**EXERCISE PROMPT**
Print the first line of the data below and every one after it, through the line containing "The target is the", exactly as written.

(Dataset items)

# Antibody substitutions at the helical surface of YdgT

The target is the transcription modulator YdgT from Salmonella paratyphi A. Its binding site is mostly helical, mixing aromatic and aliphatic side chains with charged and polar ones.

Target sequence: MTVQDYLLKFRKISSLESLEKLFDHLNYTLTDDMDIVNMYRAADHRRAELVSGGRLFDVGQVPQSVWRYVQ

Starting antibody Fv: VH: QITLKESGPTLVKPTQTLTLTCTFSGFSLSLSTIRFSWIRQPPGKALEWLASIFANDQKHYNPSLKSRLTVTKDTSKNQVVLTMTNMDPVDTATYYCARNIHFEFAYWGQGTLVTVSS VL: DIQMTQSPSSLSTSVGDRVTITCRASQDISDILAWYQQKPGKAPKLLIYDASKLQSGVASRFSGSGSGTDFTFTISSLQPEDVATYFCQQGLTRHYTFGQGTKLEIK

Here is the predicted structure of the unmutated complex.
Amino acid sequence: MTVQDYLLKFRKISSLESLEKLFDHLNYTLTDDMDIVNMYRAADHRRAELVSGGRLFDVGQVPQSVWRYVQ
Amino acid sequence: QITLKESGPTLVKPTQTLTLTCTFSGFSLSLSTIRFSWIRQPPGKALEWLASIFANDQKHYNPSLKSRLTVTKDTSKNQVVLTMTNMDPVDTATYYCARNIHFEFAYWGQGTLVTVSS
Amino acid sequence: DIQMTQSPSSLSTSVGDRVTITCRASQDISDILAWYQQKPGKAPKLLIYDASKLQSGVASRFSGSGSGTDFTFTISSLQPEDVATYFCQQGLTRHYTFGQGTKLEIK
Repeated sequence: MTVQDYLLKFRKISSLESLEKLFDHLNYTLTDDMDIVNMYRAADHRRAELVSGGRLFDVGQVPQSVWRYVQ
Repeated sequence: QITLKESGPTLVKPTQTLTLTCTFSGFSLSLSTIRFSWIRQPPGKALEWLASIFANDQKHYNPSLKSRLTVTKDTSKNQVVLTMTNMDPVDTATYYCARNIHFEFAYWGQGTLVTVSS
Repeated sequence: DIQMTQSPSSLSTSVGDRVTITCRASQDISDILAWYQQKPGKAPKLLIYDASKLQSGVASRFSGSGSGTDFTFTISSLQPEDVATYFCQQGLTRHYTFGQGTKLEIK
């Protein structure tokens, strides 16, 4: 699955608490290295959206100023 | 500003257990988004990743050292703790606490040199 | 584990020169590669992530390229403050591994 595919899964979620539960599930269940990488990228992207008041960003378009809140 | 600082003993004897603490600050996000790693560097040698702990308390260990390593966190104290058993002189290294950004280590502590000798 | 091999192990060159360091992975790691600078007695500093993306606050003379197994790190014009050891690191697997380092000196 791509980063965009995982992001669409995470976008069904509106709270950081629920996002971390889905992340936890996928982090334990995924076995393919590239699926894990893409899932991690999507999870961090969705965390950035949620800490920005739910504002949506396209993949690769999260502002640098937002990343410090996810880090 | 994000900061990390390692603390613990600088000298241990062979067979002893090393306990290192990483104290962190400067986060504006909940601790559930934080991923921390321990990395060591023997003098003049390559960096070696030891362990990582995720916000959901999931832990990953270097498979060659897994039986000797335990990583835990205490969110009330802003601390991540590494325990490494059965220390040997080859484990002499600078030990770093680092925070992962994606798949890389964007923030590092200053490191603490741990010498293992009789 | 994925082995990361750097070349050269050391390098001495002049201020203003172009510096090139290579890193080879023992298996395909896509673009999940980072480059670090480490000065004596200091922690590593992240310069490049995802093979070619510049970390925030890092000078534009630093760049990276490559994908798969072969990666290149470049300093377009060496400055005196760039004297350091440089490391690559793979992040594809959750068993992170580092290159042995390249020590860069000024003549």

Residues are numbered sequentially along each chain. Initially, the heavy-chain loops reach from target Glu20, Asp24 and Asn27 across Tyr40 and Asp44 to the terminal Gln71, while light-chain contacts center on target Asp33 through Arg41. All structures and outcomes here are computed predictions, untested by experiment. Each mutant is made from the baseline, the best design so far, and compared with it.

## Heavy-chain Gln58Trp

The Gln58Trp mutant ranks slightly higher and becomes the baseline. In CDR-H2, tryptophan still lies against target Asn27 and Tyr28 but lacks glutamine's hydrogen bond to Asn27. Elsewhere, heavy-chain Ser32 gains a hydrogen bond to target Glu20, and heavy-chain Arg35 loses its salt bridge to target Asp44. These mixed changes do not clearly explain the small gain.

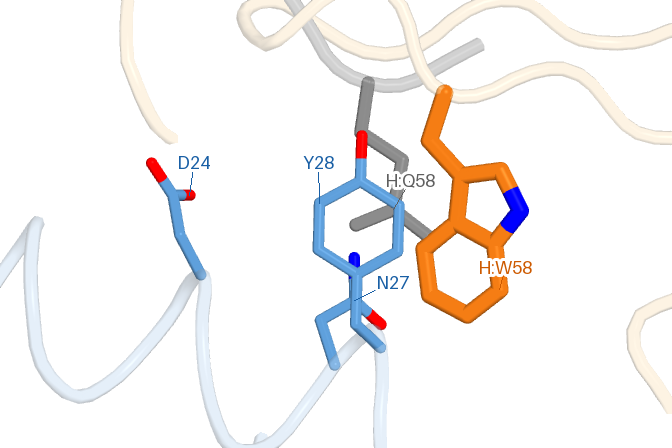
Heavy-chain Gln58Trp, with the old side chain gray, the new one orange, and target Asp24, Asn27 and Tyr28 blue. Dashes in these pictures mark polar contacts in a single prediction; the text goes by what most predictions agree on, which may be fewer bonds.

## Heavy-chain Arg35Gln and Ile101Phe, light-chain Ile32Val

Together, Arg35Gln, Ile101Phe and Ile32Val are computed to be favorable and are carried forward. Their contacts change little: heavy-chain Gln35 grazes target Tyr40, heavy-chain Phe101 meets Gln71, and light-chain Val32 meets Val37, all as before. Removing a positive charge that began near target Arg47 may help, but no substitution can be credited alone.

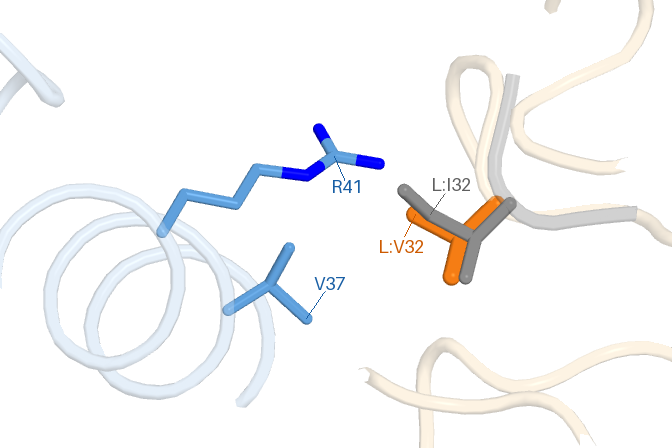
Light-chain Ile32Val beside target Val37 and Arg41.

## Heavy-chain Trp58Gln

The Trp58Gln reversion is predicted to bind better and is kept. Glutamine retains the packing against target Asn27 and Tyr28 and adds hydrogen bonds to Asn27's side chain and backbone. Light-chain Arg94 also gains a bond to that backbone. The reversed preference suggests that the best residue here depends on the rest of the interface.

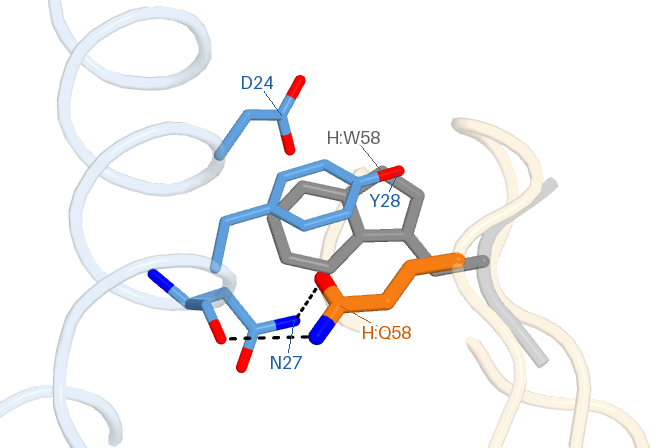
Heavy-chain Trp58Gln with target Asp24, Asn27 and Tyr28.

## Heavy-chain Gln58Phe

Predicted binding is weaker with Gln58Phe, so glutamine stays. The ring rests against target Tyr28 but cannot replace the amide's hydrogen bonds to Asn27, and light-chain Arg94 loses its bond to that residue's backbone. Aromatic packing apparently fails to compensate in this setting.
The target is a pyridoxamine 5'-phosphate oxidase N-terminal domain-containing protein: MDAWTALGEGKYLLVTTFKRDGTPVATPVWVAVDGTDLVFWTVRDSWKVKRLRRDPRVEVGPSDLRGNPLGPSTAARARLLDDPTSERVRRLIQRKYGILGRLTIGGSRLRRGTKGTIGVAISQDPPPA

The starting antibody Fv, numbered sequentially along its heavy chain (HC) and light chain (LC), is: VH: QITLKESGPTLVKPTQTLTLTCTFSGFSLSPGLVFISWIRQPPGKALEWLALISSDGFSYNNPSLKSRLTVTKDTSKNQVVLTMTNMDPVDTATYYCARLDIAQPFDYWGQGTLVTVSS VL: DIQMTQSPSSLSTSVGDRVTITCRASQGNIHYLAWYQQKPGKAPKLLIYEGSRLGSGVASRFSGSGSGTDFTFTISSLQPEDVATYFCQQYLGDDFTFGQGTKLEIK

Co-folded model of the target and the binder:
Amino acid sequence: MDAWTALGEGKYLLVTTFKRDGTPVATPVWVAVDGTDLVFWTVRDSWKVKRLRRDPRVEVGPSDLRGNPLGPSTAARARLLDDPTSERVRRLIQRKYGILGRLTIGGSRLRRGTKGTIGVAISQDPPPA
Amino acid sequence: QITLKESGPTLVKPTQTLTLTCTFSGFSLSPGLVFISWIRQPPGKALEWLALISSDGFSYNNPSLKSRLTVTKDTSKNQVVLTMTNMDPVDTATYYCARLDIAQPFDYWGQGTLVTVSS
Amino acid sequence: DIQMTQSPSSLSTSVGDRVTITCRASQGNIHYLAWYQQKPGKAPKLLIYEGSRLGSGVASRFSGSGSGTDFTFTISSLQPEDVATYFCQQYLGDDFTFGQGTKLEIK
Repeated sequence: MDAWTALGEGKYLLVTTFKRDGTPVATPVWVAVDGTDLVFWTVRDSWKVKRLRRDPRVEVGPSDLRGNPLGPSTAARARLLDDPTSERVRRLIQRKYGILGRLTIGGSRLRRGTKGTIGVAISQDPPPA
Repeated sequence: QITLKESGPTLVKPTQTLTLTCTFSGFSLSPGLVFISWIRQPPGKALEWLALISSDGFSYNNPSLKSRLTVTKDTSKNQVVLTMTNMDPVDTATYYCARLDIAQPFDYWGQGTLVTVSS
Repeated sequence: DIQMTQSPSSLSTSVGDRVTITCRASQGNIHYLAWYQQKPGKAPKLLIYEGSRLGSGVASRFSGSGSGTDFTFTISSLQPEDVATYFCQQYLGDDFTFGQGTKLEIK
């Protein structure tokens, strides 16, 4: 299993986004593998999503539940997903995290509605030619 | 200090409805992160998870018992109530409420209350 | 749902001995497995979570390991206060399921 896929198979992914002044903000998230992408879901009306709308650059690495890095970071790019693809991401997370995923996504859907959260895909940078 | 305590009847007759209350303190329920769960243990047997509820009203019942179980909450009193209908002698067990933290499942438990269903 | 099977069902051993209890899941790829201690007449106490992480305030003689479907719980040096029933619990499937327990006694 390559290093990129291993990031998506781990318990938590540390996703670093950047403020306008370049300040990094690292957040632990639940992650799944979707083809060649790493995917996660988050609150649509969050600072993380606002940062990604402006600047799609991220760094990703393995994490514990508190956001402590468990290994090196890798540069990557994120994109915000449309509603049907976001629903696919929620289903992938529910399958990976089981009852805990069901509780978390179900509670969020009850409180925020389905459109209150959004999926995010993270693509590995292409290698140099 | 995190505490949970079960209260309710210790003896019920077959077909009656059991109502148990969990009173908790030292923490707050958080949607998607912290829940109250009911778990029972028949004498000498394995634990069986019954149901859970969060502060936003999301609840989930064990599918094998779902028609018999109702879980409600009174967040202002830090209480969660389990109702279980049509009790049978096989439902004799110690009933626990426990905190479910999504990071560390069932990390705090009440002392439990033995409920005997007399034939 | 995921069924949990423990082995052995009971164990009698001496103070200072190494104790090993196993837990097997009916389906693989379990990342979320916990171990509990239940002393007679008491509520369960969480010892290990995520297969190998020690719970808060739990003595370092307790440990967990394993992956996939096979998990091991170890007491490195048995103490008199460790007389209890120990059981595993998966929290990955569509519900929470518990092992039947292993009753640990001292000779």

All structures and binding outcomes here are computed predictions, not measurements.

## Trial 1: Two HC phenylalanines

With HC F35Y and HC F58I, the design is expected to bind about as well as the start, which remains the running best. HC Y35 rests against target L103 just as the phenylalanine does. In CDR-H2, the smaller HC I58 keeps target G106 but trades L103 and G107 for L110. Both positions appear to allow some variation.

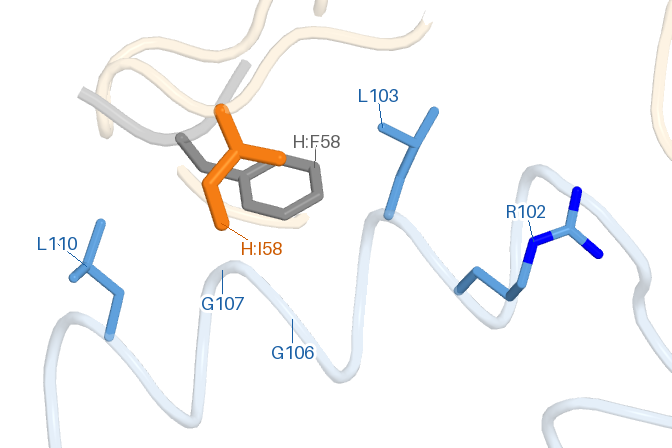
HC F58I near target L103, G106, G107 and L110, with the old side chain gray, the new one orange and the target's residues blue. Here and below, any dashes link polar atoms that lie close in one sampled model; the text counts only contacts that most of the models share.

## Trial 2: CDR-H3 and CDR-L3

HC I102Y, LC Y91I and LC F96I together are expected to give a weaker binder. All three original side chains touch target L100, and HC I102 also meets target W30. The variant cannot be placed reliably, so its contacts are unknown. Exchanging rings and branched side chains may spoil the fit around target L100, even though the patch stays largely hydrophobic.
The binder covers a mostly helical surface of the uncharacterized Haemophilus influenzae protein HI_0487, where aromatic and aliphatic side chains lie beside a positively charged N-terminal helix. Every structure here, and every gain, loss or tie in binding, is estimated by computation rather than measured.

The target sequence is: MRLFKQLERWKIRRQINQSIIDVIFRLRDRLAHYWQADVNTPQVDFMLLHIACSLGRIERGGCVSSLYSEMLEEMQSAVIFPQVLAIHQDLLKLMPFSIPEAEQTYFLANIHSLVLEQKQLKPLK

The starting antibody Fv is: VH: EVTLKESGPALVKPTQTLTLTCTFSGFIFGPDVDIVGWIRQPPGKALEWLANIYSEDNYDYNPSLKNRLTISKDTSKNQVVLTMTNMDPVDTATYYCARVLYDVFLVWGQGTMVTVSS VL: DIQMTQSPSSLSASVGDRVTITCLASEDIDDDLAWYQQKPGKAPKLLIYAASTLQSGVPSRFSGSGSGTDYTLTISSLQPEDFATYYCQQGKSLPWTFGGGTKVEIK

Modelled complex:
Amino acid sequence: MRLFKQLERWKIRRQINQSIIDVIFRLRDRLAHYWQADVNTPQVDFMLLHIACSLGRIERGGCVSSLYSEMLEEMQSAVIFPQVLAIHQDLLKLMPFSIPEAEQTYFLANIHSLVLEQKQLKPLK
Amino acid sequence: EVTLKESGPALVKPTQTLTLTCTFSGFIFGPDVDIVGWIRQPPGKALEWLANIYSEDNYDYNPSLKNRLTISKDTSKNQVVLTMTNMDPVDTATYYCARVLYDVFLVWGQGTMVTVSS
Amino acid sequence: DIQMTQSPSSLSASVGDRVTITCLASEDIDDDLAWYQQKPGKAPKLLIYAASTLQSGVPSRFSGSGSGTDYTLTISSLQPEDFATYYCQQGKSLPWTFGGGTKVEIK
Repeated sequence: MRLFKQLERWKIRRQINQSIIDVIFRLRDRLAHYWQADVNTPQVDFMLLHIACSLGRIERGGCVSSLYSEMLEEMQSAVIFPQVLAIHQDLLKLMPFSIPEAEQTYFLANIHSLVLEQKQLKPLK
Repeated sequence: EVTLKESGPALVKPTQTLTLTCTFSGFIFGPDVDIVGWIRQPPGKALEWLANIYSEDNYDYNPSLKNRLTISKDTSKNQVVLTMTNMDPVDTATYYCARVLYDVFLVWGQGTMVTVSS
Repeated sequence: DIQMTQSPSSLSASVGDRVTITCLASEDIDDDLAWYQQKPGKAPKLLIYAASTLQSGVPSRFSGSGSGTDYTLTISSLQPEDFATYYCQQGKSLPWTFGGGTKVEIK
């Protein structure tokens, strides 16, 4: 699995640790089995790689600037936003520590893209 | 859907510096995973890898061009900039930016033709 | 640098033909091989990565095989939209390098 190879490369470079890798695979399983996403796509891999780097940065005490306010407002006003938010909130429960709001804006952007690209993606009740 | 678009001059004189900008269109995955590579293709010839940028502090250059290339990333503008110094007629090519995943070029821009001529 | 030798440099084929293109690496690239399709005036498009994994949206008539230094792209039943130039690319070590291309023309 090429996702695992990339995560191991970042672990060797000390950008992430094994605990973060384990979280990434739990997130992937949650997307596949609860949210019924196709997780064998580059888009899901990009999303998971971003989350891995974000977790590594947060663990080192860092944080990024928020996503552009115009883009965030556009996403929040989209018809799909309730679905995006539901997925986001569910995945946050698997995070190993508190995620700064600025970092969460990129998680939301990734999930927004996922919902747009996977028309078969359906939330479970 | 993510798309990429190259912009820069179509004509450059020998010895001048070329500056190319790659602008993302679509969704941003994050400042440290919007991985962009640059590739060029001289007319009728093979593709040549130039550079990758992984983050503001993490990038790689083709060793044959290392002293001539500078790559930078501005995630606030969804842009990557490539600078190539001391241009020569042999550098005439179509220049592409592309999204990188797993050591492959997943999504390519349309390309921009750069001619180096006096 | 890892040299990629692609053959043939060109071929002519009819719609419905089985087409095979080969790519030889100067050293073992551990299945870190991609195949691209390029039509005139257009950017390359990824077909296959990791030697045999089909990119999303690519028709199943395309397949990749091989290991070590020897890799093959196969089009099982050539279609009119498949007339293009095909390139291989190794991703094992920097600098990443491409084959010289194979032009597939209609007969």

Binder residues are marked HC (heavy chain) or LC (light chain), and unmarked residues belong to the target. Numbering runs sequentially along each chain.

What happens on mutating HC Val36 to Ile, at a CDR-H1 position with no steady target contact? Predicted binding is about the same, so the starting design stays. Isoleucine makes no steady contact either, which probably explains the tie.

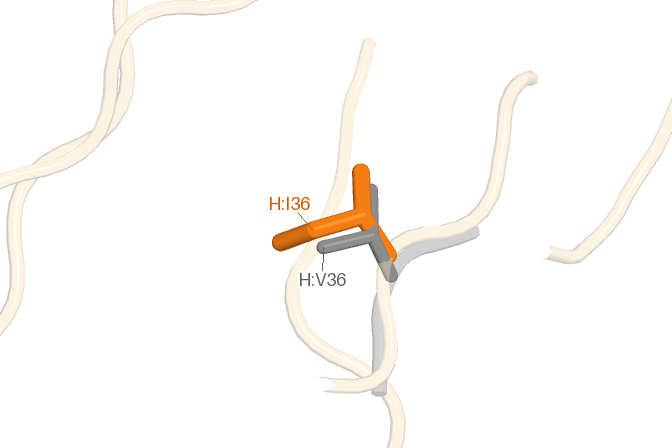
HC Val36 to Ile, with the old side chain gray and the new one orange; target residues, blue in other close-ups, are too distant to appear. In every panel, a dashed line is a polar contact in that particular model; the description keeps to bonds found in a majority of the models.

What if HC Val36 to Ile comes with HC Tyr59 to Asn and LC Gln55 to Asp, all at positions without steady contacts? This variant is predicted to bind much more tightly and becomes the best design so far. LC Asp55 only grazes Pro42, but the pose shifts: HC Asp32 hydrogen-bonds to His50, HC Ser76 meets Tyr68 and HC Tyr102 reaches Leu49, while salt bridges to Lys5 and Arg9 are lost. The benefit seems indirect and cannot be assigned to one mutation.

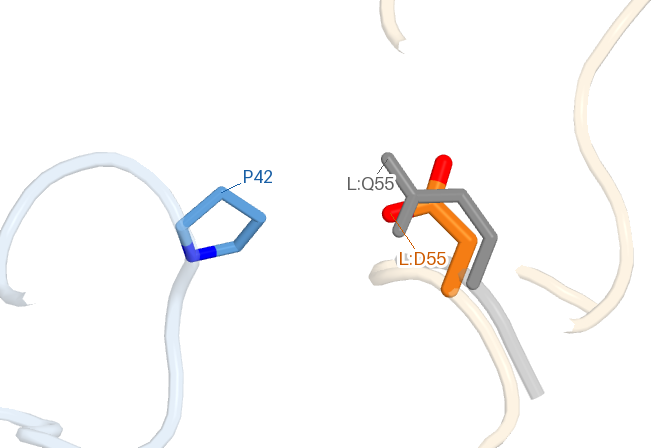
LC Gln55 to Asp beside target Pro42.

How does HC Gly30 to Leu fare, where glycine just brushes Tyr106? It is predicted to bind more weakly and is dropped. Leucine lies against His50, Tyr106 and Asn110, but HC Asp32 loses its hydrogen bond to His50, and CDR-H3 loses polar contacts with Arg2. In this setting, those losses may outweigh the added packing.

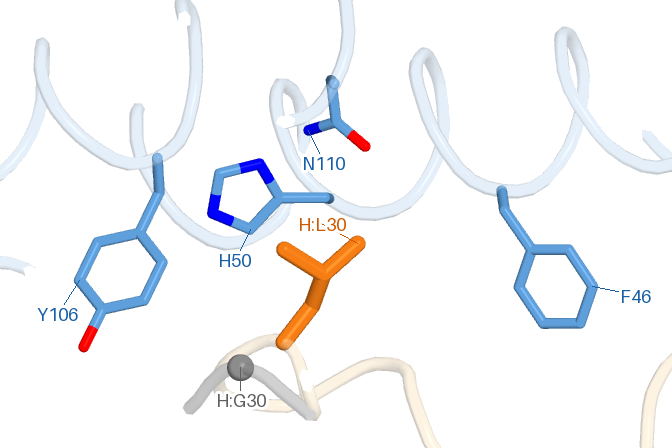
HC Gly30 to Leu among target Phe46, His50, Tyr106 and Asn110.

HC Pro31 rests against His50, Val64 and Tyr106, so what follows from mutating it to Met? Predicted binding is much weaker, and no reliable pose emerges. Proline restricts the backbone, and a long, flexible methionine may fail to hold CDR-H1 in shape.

**OUTPUT BELOW**
# Antibody substitutions at the helical surface of YdgT

The target is the transcription modulator YdgT from Salmonella paratyphi A. Its binding site is mostly helical, mixing aromatic and aliphatic side chains with charged and polar ones.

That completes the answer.